§ **WORK TO BE COMPLETED**: All lines from the opening of the data to the line containing "Co-folded model of" must be returned unchanged, and only those lines.
------ DATA FOR PROCESSING
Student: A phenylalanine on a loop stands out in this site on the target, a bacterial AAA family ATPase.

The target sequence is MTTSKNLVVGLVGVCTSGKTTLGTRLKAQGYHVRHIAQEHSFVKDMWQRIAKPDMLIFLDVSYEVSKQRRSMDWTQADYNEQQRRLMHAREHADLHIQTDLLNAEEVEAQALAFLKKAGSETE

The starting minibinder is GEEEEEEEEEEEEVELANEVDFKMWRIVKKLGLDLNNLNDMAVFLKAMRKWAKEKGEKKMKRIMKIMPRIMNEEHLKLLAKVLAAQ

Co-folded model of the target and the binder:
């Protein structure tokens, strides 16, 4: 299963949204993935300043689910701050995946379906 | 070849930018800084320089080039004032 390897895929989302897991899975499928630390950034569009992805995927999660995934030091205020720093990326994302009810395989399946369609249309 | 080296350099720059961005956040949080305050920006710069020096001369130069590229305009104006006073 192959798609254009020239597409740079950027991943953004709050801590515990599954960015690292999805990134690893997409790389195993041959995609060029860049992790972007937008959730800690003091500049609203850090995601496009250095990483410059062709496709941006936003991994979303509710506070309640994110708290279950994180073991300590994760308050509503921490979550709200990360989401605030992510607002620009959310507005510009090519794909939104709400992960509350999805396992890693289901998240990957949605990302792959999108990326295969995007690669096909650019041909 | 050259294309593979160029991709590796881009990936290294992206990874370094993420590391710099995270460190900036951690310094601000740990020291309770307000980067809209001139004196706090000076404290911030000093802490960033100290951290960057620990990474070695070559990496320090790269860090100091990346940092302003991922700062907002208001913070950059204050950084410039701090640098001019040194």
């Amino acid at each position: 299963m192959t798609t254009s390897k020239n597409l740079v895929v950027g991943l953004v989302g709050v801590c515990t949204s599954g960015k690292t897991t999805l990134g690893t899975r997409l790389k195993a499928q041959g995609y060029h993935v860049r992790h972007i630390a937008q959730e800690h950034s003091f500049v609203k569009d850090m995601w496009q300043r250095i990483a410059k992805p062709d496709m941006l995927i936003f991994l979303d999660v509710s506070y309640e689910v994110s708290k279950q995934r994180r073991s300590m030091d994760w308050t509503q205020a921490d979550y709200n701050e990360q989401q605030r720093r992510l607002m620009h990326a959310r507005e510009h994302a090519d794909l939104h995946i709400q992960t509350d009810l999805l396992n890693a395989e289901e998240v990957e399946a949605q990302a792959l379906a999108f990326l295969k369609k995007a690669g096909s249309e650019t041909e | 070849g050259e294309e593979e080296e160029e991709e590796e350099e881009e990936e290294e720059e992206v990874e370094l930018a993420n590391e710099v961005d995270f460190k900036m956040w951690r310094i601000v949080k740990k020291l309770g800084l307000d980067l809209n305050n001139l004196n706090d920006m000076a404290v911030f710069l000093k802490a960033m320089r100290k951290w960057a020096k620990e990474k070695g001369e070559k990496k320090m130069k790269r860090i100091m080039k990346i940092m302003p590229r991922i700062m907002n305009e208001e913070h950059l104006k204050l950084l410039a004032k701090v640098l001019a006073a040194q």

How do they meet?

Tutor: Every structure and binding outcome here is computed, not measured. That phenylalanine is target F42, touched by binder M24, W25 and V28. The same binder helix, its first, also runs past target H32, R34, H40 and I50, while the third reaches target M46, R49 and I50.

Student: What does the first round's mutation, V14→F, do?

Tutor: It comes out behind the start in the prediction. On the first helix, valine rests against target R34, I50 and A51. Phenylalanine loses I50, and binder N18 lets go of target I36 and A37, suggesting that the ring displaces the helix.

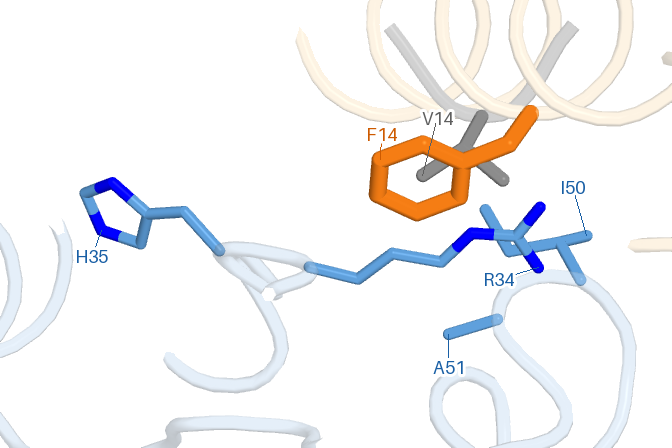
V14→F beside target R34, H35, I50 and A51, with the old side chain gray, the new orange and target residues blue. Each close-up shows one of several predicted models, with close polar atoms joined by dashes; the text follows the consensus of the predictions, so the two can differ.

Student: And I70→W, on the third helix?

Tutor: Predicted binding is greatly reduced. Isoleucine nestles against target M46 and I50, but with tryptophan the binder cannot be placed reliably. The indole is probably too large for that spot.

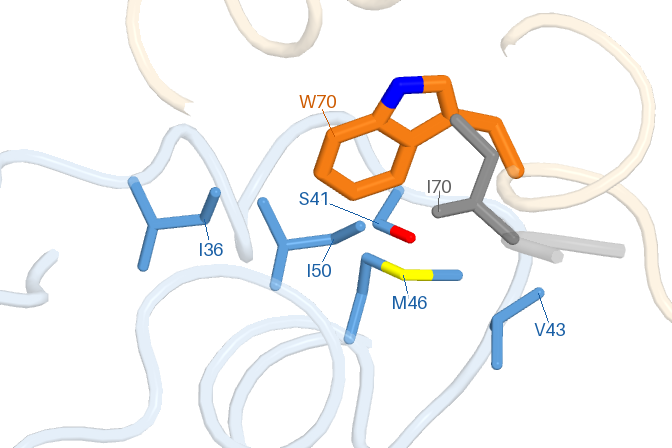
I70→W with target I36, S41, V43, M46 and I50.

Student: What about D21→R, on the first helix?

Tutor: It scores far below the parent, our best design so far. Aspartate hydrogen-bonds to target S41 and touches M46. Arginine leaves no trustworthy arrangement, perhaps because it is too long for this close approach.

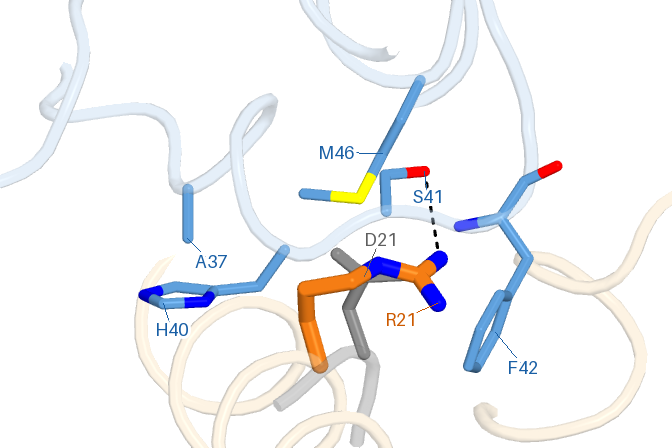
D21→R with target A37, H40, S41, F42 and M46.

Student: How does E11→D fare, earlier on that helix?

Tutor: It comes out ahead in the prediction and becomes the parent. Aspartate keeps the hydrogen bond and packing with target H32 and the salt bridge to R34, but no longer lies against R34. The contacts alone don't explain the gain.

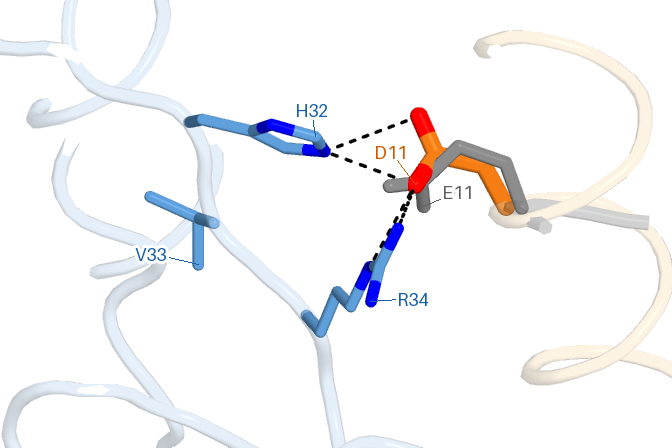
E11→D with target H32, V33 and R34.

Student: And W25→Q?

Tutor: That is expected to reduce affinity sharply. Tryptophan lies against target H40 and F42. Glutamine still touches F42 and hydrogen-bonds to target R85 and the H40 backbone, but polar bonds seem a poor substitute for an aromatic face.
------------
§ **OUTPUT OF THE EXERCISE**:
Student: A phenylalanine on a loop stands out in this site on the target, a bacterial AAA family ATPase.

The target sequence is MTTSKNLVVGLVGVCTSGKTTLGTRLKAQGYHVRHIAQEHSFVKDMWQRIAKPDMLIFLDVSYEVSKQRRSMDWTQADYNEQQRRLMHAREHADLHIQTDLLNAEEVEAQALAFLKKAGSETE

The starting minibinder is GEEEEEEEEEEEEVELANEVDFKMWRIVKKLGLDLNNLNDMAVFLKAMRKWAKEKGEKKMKRIMKIMPRIMNEEHLKLLAKVLAAQ

Co-folded model of the target and the binder:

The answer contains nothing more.